> [Required action]:
Your task is to copy every line of the entries that holds the word "while".

> [Data in this exercise]:

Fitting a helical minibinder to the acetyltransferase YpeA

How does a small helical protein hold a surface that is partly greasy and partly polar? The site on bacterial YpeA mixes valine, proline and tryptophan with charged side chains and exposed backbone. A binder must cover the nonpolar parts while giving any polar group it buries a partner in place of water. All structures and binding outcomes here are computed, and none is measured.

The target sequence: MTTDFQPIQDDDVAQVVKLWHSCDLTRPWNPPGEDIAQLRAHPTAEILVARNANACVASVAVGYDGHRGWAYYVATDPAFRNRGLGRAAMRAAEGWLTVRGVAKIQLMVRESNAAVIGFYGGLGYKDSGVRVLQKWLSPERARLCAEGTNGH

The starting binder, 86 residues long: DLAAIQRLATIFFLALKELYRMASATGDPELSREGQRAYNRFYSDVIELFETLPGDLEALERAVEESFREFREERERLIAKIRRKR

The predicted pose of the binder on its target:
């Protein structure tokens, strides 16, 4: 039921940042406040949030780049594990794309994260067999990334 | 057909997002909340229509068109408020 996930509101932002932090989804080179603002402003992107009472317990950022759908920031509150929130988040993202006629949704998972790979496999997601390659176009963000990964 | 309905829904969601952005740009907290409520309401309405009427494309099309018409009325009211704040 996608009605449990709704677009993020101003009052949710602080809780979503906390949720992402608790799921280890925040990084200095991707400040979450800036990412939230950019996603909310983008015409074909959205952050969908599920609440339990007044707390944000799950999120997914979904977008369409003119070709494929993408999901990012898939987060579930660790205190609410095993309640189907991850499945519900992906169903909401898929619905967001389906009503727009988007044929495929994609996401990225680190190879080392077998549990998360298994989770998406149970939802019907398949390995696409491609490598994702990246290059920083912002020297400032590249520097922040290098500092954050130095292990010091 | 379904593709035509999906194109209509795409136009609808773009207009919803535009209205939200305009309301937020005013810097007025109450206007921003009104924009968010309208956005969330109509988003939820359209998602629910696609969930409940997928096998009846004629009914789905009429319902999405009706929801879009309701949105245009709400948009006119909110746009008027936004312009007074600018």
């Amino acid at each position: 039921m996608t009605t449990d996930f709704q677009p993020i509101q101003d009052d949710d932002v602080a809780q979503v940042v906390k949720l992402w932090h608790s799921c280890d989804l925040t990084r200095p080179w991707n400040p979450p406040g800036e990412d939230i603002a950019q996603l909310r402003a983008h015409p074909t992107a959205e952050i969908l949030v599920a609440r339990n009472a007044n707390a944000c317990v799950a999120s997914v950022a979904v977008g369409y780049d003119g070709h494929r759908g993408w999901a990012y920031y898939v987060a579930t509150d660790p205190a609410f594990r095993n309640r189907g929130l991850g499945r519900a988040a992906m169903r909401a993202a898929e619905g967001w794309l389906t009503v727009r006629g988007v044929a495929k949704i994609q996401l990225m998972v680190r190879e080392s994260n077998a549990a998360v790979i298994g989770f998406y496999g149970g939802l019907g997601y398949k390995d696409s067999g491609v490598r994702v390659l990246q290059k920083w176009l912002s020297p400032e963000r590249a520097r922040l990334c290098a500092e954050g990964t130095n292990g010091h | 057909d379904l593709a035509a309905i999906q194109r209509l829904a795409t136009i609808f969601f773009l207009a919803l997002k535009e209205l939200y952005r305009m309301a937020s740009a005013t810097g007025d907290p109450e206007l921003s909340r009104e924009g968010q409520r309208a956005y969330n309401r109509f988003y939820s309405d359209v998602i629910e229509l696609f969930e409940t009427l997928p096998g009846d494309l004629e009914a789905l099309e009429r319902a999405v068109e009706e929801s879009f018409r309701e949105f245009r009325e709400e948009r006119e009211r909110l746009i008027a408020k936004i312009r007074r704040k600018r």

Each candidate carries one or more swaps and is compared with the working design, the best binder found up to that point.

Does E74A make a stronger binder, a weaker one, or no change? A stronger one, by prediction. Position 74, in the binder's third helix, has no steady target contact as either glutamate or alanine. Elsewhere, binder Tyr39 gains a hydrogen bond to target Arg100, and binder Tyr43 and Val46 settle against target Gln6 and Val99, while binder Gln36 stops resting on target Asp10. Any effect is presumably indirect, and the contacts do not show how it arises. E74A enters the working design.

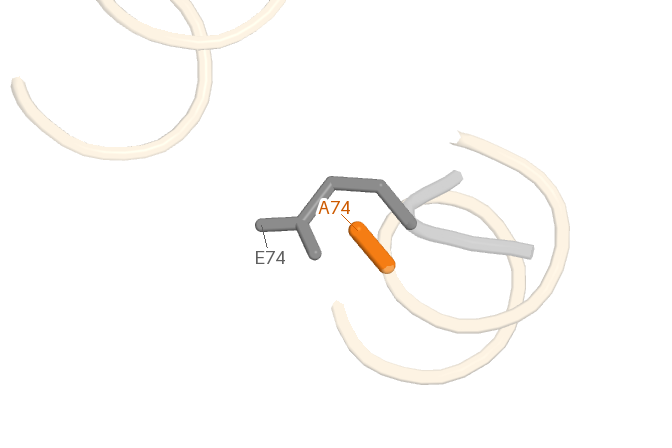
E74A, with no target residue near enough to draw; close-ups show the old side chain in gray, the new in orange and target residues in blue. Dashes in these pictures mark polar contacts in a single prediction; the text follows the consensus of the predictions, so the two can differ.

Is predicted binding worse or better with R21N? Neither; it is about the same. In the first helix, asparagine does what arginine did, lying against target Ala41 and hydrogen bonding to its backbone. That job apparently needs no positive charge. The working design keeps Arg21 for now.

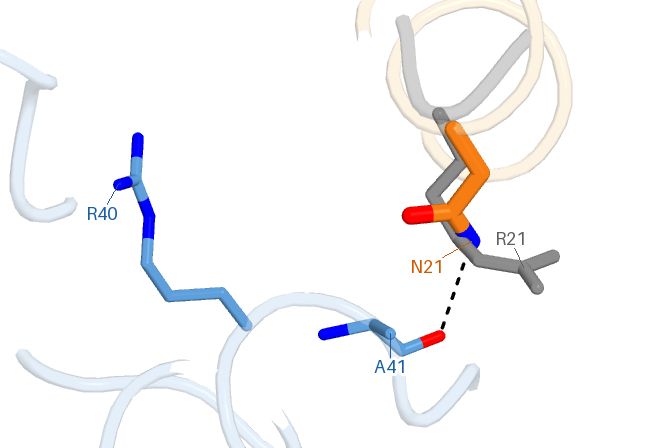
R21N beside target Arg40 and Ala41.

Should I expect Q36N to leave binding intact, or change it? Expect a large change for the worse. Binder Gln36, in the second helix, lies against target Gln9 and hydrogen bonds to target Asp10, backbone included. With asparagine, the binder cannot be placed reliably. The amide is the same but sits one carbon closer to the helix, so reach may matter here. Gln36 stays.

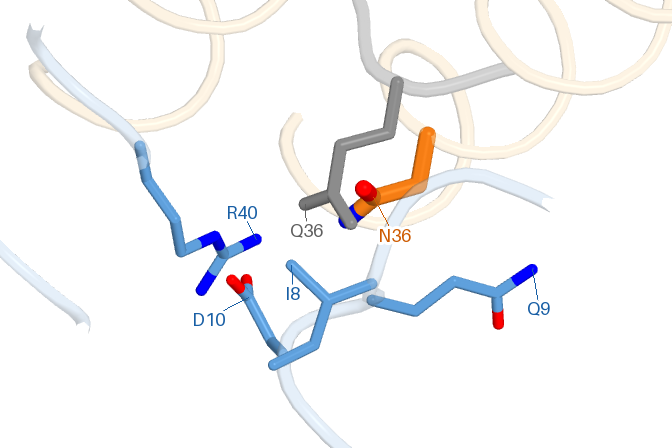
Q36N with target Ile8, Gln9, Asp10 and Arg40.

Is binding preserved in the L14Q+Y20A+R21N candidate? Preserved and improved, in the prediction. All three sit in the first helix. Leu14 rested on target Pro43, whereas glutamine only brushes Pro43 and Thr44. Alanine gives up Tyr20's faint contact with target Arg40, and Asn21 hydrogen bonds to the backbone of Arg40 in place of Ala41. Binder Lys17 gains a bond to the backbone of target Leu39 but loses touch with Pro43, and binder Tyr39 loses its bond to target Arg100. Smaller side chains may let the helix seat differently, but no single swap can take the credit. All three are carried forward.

> [Task response]:
How does a small helical protein hold a surface that is partly greasy and partly polar? The site on bacterial YpeA mixes valine, proline and tryptophan with charged side chains and exposed backbone. A binder must cover the nonpolar parts while giving any polar group it buries a partner in place of water. All structures and binding outcomes here are computed, and none is measured.
Does E74A make a stronger binder, a weaker one, or no change? A stronger one, by prediction. Position 74, in the binder's third helix, has no steady target contact as either glutamate or alanine. Elsewhere, binder Tyr39 gains a hydrogen bond to target Arg100, and binder Tyr43 and Val46 settle against target Gln6 and Val99, while binder Gln36 stops resting on target Asp10. Any effect is presumably indirect, and the contacts do not show how it arises. E74A enters the working design.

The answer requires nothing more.